Time forgranola types to get real and deal with nuclear waste.
It doesn’t matter if the President can’t pronounce it. It doesn’t matter if you don’t like it. Just like queer, it’s here and we better get our heads out of our bongs and like, deal, man. Nuclear power and waste are already here and will stay pretty close to forever.
You may drive a Prius, you may ride a bike, you may eat lots of tofu and boycott cheap-labor Nike, but you are going to have to serve somebody. Okay, so Nike doesn’t really rhyme with bike and you may not even remember the Dylan song (written during his Christian phase) that I’m alluding to, but you may get the point. Maybe leaving no trace isn’t such a good idea, maybe protesting nuclear waste storage is just a little too late.

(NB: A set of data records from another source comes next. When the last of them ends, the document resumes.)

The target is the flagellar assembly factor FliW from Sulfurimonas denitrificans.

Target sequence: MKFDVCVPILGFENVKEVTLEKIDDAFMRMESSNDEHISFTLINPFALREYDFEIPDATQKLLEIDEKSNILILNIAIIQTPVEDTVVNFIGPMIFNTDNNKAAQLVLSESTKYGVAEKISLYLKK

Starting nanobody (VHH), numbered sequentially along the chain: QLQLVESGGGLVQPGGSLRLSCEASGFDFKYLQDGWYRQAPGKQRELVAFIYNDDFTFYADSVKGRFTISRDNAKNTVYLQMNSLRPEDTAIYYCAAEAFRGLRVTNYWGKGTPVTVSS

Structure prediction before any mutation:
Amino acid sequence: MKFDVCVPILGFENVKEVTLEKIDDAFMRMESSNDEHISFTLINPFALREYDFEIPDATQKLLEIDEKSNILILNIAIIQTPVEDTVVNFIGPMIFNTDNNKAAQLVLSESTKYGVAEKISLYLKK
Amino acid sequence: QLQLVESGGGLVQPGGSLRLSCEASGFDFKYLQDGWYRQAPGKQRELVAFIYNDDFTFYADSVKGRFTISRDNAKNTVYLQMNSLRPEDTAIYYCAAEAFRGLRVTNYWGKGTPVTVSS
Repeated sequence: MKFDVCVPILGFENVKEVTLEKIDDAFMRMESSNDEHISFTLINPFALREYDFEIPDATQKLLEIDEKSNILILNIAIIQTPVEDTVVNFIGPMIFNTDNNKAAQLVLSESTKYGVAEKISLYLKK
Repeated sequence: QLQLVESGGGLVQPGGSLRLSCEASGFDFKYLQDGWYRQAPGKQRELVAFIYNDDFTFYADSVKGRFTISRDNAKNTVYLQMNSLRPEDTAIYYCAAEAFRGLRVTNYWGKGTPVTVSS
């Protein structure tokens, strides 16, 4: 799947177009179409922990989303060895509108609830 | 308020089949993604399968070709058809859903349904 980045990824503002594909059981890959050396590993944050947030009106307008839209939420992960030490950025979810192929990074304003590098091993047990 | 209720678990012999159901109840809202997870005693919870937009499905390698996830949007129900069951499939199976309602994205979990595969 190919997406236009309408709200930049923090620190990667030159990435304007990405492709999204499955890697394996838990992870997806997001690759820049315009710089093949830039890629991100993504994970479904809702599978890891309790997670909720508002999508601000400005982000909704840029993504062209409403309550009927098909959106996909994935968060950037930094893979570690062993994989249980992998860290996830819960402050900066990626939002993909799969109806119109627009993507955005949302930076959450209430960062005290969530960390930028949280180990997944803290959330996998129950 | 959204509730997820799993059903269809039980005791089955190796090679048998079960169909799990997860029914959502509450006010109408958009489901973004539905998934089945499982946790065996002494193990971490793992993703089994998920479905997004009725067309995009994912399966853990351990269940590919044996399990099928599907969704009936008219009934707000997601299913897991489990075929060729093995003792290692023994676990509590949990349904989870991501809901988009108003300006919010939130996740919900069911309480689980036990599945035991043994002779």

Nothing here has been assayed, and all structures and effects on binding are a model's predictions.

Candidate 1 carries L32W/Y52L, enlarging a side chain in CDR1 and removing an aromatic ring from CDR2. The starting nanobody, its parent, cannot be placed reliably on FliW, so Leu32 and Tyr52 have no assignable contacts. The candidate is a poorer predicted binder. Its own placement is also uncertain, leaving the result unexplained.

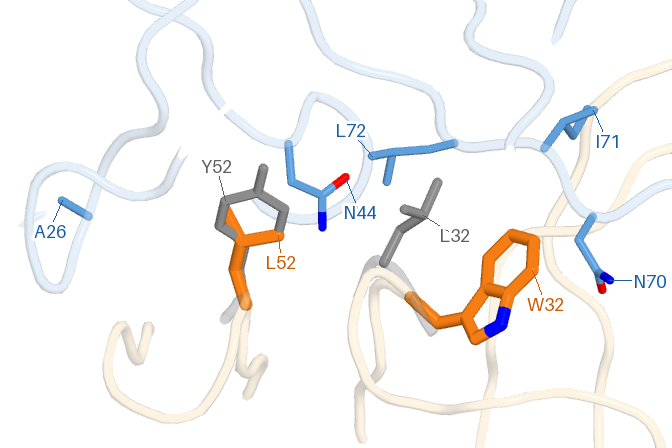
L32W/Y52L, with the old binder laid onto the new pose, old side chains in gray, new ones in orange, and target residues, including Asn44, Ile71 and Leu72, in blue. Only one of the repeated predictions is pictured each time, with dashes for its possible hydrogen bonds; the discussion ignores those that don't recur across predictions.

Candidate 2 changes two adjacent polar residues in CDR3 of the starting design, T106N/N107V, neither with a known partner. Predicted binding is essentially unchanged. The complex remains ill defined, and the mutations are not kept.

Look, I love(d) being a hippie. I’m stroking my gray pony tail and adjusting my twice-resoled Birkenstocks right now. The trouble is no matter how much we protest for peace and march against nukes, the rest of the world is yawning. We ought to be getting what’s left of our collective brain cells together and come up with a safe way to store nuclear waste.
Why?
It doesn’t matter what we do here, the rest of the world is going to sally forth down the black diamond nuke run whether we leave the ski lodge or not. Since this radioactive stuff infects the whole planet, our only chance for survival is giving everyone a safe way to store it. Twenty percent of our national power supply comes from nuclear energy; our peace-keeping submarines and aircraft carriers are nuclear powered. It certainly seems like we are in it for the long run in this thing.
Once the rest of the world starts going nuclear, we are not going to be able to stop it at the border any better than we have stopped drugs and illegal immigrants. Unless that 700-mile fence on the border is about 50 miles high and made of 10 inches of lead, we are not going to keep radiation from crossing the border.
Think of it like sex. Nobody in their right or left minds thinks we are going to stop young people from having sex, so we really, really ought to invest in good protective contraception. Although we have been building nuclear bombs and power plants for more than 60 years, the rest of the world is still adolescent in the process and is prone to dangerous experimentation just like all adolescents. We are old, sedentary and spent on the subject but it is our obligation to help them experiment safely.
Dennis Hinkamp does not own any fissionable nuclear materials, so rest easy.